In un momento del genere trovano terreno fertile dichiarazioni come quella del leader di estrema destra Alternativa per la Germania, che il 1° febbraio dichiarava “le forze dell’ordine devono ricorrere alle armi da fuoco, se necessario, per impedire che i rifugiati attraversino le frontiere in maniera illegale”. Così come la risposta che si è sentito rifilare il ministro greco per l’Immigrazione, Ioannis Mouzala, dal ministro dell’Interno belga: “Rimandateli in mare, andate contro la legge, non mi interessa se affogano”.

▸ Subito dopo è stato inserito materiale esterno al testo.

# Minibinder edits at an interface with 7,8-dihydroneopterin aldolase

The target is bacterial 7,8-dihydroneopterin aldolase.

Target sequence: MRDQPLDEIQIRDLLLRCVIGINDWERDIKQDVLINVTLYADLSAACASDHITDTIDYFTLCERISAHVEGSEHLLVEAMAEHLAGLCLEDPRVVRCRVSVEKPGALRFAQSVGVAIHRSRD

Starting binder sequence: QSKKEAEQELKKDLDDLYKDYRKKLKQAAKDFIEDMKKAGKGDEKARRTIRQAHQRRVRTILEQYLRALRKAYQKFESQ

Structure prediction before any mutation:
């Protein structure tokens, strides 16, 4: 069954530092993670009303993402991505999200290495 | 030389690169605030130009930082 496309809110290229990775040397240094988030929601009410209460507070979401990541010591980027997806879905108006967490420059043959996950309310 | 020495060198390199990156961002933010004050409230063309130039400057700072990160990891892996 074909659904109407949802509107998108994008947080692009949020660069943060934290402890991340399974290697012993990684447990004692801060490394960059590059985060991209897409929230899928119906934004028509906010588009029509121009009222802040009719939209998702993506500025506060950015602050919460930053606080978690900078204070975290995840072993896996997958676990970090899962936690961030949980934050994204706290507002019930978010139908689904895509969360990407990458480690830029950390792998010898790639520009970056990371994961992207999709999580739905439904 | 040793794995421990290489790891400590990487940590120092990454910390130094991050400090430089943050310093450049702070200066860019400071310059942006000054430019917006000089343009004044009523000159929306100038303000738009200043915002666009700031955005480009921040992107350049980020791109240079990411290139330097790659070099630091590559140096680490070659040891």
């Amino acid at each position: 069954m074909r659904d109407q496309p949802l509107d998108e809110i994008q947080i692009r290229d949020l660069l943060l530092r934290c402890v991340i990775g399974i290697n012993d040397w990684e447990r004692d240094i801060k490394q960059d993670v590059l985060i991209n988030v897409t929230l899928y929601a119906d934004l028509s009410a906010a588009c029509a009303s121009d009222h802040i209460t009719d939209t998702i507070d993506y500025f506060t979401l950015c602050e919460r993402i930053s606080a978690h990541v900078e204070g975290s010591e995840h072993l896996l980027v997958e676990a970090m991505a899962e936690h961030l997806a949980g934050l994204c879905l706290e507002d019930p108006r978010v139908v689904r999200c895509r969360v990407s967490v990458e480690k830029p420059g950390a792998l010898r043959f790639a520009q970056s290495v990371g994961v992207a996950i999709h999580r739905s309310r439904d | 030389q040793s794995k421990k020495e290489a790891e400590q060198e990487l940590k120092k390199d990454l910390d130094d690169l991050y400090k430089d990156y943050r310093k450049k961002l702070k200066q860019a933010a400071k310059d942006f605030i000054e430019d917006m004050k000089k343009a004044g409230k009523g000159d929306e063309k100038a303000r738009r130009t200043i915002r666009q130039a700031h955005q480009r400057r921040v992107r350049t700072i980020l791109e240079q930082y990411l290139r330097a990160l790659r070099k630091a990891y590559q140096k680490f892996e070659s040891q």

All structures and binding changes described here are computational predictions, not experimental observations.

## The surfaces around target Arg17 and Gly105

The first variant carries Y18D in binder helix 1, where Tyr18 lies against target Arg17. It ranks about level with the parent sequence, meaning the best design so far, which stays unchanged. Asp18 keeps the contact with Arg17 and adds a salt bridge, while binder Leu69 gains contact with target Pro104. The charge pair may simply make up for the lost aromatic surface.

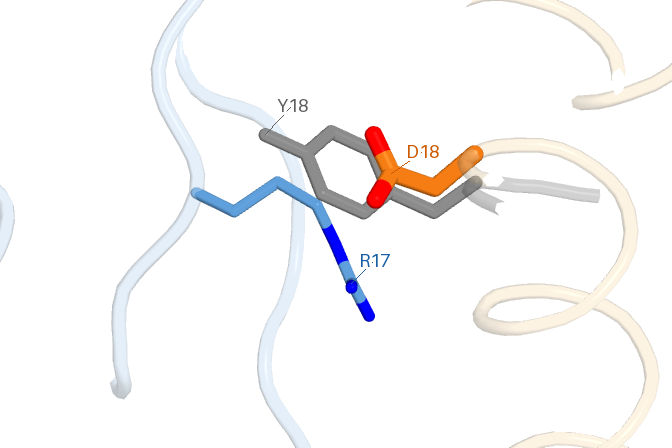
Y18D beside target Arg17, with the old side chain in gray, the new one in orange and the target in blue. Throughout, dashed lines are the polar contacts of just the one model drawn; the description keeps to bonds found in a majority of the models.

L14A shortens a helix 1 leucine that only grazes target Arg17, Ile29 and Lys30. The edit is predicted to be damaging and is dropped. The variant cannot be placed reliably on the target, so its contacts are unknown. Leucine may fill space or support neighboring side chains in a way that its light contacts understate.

Sono 20 anni che in Europa si continuano a causare morti alle frontiere, il Mediterraneo si è trasformato nella più grande fossa comune dell’età contemporanea. Ma questa è certo la prima volta che si parla con tanta sfacciataggine di violazione dei diritti umani, e l’impressione è che stia accadendo proprio perché la maggior parte della società considera ormai normale che questo accada” ha affermato Sainz. “Il discorso che si è generato è che tutto ciò che viene da fuori, sempre e soltanto se è povero, è un pericolo per la società, e quando passa un discorso del genere qualsiasi misura si prenda per impedirne l’arrivo, per quanto selvaggio possa essere, sarà comunque ben accettato da un’ampia fetta della società. Credo che siamo di fronte a questo scenario”, ha aggiunto.

La frontiera sud

In un contesto simile, sia Guarro che Sainz sottolineano la necessità di non dimenticare la situazione che si sta vivendo alla frontiera sud di Ceuta e Melilla, “forse uno delle prove più evidenti della brutalità che si può raggiungere alle frontiere”, ha dichiarato Sainz, con recinzioni, filo spinato, aggressioni e altre violazioni dei diritti. Secondo l’attivista “noi della Red Solidaria de Acogida siamo stati in contatto con almeno 3.000 persone rifugiate negli ultimi quattro mesi e nella maggior parte dei casi sono entrati passando dalla frontiera sud nonostante i terribili controlli che ci sono”. Molto spesso questa gente proveniente dalla Siria o da altri paesi incontra enormi difficoltà per passare la frontiera, e una volta arrivati vengono “resi invisibili”. Inoltre, sottolinea la portavoce di SOS-Racisme, “la ripartizione di quote è di per sé vergognosa, perché stando alla Dichiarazione Universali dei Diritti Umani una persona non ha maggior diritto alla vita di un’altra, e per di più non si sta neppure applicando”. Nel caso della Spagna, infatti, “delle 18 persone che si era disposti ad accettare lo scorso anno, alla fine ne sono state 12, e solo una di queste proveniente dalla Siria. La politica della Spagna è una vergogna assoluta”.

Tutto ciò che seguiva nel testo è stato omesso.